Soekarno dan Hatta mendatangi
penguasa militer Jepang (Gunsei)
untuk memperoleh konfirmasi di kantornya di Koningsplein
(Medan Merdeka). Tapi kantor tersebut kosong.
Soekarno dan Hatta bersama
Soebardjo kemudian ke kantor Bukanfu,
Laksamana
Muda Maeda, di Jalan Medan
Merdeka Utara (Rumah Maeda di Jl Imam Bonjol 1). Maeda menyambut
kedatangan mereka dengan ucapan selamat atas keberhasilan mereka di
Dalat. Sambil menjawab ia belum menerima konfirmasi serta masih
menunggu instruksi dari Tokyo. Sepulang dari Maeda, Soekarno dan
Hatta segera mempersiapkan pertemuan Panitia Persiapan Kemerdekaan
Indonesia (PPKI) pada pukul 10 pagi 16 Agustus keesokan harinya di
kantor Jalan Pejambon No 2 guna membicarakan segala sesuatu yang
berhubungan dengan persiapan Proklamasi Kemerdekaan.

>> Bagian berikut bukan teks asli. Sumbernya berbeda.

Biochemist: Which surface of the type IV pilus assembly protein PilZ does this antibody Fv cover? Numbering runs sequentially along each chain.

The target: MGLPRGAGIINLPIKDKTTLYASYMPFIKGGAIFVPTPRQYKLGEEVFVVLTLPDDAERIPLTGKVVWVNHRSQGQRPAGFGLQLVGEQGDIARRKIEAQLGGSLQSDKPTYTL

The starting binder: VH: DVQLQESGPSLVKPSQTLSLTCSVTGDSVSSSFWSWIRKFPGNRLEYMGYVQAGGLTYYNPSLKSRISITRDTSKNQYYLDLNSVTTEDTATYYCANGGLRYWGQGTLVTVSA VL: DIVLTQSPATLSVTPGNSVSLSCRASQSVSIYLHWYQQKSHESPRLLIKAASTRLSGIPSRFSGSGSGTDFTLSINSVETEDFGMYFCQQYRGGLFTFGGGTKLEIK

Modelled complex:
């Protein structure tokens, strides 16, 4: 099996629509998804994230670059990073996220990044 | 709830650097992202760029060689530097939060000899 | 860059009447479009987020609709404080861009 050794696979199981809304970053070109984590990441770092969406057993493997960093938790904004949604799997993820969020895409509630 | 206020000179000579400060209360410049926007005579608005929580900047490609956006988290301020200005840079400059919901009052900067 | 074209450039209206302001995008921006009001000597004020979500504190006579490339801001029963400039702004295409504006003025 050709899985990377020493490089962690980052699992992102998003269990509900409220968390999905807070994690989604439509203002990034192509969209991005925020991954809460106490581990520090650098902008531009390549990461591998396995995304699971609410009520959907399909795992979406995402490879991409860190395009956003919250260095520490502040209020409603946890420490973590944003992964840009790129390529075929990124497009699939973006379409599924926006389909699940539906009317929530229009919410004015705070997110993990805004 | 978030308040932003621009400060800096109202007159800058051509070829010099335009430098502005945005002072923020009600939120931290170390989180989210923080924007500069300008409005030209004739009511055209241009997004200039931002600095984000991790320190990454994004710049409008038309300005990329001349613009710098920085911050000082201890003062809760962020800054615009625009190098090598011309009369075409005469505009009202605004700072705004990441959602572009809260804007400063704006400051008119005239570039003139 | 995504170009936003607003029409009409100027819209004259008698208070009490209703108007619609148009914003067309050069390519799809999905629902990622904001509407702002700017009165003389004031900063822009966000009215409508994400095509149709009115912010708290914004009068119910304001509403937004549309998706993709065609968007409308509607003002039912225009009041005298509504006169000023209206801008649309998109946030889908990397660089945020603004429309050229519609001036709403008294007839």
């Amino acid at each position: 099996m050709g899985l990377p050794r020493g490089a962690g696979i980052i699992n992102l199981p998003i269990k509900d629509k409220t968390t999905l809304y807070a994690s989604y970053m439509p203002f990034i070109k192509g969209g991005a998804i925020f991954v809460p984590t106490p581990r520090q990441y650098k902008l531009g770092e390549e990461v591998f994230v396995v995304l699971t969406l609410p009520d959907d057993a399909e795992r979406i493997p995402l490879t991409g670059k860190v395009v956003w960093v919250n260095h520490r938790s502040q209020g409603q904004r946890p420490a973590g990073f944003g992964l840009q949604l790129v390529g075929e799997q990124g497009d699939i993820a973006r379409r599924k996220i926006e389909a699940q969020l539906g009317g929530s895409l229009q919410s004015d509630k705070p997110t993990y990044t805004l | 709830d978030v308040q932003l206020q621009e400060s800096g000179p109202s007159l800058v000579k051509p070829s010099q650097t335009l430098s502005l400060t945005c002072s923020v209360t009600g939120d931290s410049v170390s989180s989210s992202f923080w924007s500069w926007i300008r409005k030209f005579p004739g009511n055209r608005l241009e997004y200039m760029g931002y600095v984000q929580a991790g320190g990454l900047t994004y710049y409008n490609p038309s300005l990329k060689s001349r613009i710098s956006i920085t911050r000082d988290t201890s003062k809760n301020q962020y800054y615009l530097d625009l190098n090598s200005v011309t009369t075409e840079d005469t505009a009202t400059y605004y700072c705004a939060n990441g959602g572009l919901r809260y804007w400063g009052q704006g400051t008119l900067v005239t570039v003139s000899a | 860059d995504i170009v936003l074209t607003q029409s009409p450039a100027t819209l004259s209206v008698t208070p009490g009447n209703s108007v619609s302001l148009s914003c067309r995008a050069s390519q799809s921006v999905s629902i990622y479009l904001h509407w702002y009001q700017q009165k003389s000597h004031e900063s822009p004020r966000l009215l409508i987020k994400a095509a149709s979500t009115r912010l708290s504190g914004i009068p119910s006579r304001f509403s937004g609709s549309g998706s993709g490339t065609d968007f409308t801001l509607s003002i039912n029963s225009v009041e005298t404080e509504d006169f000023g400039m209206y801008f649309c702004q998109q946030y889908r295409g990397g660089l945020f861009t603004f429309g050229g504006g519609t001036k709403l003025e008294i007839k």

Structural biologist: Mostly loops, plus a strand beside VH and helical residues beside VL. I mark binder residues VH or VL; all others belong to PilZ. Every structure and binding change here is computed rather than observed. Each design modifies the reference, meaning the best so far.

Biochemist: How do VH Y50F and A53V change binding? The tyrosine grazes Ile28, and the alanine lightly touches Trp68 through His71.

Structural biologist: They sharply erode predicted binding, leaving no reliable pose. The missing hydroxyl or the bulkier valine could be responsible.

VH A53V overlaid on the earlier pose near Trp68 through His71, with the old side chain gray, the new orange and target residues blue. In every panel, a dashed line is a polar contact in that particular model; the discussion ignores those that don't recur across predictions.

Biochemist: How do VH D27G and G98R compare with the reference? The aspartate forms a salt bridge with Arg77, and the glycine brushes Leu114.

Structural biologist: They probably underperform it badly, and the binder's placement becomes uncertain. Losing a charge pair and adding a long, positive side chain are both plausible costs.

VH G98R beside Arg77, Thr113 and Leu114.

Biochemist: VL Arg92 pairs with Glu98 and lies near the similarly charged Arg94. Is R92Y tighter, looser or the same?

Sehari kemudian, gejolak tekanan
yang menghendaki pengambilalihan kekuasaan oleh Indonesia makin
memuncak dilancarkan para pemuda dari beberapa golongan. Rapat PPKI
pada 16 Agustus pukul 10 pagi tidak dilaksanakan karena Soekarno dan
Hatta tidak muncul. Peserta rapat tidak tahu telah terjadi peristiwa
Rengasdengklok.
Peristiwa Rengasdengklok
Para pemuda pejuang, termasuk
Chaerul
Saleh, Sukarni,
dan Wikana
--yang konon kabarnya terbakar gelora heroismenya setelah berdiskusi
dengan Ibrahim
gelar Datuk Tan Malaka
--yang tergabung dalam gerakan bawah tanah kehilangan kesabaran, dan
pada dini hari tanggal 16
Agustus 1945.
Bersama Shodanco Singgih, salah seorang anggota PETA, dan pemuda
lain, mereka membawa Soekarno (bersama Fatmawati
dan Guntur
yang baru berusia 9 bulan) dan Hatta, ke Rengasdengklok, yang
kemudian terkenal sebagai peristiwa
Rengasdengklok. Tujuannya
adalah agar Ir. Soekarno dan Drs. Moh. Hatta tidak terpengaruh oleh
Jepang. Di sini, mereka kembali meyakinkan Soekarno bahwa Jepang
telah menyerah dan para pejuang telah siap untuk melawan Jepang, apa
pun risikonya. Di Jakarta, golongan muda, Wikana, dan golongan tua,
yaitu Mr.
Ahmad Soebardjo melakukan
perundingan. Mr. Ahmad Soebardjo menyetujui untuk memproklamasikan
kemerdekaan Indonesia di Jakarta. maka diutuslah Yusuf Kunto untuk
mengantar Ahmad Soebardjo ke Rengasdengklok.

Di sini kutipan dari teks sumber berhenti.